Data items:
· · · · · · ·

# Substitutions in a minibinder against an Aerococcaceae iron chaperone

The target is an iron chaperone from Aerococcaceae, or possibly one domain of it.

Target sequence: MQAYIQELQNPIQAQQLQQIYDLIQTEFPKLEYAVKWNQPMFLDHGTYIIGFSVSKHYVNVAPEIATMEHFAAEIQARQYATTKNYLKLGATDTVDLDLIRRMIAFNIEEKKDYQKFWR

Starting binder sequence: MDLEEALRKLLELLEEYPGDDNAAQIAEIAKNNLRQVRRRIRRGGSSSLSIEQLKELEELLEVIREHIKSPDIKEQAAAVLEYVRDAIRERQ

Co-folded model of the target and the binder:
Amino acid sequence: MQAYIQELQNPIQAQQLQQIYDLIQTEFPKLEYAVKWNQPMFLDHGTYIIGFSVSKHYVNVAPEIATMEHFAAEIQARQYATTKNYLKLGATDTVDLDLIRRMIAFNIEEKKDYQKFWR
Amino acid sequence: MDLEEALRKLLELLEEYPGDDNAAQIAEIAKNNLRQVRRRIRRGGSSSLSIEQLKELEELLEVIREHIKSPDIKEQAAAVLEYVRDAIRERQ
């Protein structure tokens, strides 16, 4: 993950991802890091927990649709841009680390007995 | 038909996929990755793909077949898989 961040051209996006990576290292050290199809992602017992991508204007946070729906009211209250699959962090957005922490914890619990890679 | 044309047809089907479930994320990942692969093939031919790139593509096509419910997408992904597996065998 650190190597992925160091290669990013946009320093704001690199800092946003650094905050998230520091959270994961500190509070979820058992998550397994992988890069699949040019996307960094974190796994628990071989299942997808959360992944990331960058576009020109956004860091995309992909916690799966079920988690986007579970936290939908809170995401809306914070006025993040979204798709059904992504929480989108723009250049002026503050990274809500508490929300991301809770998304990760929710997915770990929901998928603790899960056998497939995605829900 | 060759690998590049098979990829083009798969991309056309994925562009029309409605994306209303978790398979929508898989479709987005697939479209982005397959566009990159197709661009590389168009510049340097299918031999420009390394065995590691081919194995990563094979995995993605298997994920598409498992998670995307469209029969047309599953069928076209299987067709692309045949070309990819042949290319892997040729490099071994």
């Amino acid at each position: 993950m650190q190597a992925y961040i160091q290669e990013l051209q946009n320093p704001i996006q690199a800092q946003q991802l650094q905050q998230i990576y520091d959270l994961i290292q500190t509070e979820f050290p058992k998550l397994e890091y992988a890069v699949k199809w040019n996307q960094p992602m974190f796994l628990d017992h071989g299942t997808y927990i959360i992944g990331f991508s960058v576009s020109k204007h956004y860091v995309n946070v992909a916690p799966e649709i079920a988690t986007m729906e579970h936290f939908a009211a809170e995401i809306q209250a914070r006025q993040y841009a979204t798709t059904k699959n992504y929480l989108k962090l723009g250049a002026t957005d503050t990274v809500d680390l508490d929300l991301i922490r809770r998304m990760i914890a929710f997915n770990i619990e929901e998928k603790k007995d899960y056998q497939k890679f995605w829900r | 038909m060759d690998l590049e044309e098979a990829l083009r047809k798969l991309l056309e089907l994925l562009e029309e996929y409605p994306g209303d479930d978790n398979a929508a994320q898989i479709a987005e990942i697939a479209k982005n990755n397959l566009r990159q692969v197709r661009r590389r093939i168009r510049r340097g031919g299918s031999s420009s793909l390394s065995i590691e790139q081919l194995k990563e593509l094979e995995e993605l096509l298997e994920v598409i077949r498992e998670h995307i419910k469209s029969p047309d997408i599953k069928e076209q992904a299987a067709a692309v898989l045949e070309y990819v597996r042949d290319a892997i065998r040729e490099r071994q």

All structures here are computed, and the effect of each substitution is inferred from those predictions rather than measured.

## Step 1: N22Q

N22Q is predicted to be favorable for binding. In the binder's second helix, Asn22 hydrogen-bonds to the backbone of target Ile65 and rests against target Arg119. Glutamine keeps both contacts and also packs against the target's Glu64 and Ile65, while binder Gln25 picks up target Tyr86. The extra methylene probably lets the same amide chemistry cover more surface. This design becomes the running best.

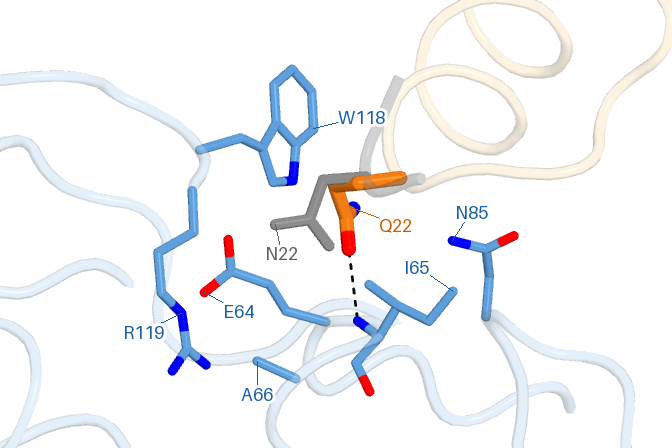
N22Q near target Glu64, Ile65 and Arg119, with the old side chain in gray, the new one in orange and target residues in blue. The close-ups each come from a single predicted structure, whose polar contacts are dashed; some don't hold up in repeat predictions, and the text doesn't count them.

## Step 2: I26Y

· · · · · · ·

* **WHAT YOU WILL DO**: Pictures must be left out. Repeat exactly the lines from the one containing "All structures here" through the final line of the data.

* **RESPONSE TO THE EXERCISE**:
All structures here are computed, and the effect of each substitution is inferred from those predictions rather than measured.

## Step 1: N22Q

N22Q is predicted to be favorable for binding. In the binder's second helix, Asn22 hydrogen-bonds to the backbone of target Ile65 and rests against target Arg119. Glutamine keeps both contacts and also packs against the target's Glu64 and Ile65, while binder Gln25 picks up target Tyr86. The extra methylene probably lets the same amide chemistry cover more surface. This design becomes the running best.

N22Q near target Glu64, Ile65 and Arg119, with the old side chain in gray, the new one in orange and target residues in blue. The close-ups each come from a single predicted structure, whose polar contacts are dashed; some don't hold up in repeat predictions, and the text doesn't count them.

## Step 2: I26Y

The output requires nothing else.